Whenever a line below holds the word "loss", copy that line.

Records to use:
+--

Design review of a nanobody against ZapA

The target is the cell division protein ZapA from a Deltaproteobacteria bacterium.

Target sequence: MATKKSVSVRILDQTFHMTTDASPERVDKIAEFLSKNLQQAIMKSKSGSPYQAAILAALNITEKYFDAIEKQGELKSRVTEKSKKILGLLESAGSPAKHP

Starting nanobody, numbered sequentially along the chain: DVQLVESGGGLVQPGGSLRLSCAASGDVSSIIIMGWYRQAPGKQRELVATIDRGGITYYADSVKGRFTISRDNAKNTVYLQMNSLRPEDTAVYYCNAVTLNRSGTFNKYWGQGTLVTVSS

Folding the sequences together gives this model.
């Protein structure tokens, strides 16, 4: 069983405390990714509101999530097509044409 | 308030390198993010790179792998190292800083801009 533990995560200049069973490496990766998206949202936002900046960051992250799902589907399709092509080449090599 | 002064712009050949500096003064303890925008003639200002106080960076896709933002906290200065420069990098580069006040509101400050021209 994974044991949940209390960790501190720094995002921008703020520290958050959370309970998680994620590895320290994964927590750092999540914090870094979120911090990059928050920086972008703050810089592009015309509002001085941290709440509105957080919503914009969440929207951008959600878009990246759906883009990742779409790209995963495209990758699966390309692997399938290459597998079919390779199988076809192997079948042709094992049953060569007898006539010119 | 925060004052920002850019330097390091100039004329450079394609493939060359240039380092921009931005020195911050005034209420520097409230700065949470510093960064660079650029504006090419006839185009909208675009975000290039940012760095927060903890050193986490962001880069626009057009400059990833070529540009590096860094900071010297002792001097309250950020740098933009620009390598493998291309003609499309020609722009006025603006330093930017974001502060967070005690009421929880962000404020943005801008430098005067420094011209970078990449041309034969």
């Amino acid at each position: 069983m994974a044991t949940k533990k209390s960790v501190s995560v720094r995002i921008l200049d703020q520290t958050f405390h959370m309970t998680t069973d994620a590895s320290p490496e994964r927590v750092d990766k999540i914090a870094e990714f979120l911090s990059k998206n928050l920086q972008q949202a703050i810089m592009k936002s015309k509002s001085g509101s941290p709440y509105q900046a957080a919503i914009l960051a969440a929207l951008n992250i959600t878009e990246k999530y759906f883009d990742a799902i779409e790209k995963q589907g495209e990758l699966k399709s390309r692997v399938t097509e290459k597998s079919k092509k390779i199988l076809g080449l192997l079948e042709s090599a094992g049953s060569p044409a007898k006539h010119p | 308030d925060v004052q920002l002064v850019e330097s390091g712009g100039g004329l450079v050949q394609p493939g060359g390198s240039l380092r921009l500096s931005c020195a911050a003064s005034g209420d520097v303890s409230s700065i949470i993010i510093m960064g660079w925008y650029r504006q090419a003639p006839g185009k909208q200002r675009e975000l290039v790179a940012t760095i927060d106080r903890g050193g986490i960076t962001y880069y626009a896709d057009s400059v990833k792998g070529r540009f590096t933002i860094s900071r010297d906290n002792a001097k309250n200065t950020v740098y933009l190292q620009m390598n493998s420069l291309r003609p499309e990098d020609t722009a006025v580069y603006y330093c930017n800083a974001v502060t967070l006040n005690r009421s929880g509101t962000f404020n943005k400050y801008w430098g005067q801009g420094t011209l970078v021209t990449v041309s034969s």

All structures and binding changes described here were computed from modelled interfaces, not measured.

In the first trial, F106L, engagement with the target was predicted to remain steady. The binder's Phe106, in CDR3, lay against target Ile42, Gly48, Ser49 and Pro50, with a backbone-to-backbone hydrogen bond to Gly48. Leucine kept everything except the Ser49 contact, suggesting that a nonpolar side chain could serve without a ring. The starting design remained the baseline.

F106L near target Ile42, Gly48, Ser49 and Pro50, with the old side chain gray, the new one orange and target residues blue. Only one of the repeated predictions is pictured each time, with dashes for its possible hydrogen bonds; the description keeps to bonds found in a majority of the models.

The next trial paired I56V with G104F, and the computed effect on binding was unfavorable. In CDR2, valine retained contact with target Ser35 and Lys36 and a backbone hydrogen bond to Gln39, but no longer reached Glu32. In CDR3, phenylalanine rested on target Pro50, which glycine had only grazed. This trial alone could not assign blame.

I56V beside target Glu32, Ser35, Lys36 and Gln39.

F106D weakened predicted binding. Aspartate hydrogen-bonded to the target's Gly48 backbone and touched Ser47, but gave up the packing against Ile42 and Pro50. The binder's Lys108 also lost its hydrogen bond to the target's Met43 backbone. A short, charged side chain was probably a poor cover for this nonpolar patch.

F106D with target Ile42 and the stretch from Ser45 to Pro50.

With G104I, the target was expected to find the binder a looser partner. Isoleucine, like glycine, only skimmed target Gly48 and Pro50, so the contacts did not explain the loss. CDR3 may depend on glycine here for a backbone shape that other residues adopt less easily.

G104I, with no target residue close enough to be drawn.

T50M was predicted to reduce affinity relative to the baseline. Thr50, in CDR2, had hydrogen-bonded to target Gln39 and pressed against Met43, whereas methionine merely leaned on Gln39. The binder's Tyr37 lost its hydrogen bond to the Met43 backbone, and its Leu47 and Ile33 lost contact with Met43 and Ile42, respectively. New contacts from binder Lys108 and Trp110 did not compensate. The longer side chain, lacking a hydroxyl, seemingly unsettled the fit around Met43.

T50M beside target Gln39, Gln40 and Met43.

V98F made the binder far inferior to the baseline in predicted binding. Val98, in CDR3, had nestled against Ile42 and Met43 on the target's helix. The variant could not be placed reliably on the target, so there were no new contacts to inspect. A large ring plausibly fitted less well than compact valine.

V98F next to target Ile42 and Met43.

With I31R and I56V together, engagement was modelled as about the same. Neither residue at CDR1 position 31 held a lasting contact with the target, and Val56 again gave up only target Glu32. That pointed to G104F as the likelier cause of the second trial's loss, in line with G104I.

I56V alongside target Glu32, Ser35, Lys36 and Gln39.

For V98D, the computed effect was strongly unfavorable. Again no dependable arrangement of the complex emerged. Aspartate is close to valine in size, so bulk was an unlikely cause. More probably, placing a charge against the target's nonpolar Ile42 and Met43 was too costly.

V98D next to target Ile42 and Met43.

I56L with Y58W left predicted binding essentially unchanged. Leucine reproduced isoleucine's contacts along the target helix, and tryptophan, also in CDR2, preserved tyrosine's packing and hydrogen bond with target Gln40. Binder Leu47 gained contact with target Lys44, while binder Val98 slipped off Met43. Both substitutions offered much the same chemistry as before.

+--

Reply to the task:
With G104I, the target was expected to find the binder a looser partner. Isoleucine, like glycine, only skimmed target Gly48 and Pro50, so the contacts did not explain the loss. CDR3 may depend on glycine here for a backbone shape that other residues adopt less easily.
With I31R and I56V together, engagement was modelled as about the same. Neither residue at CDR1 position 31 held a lasting contact with the target, and Val56 again gave up only target Glu32. That pointed to G104F as the likelier cause of the second trial's loss, in line with G104I.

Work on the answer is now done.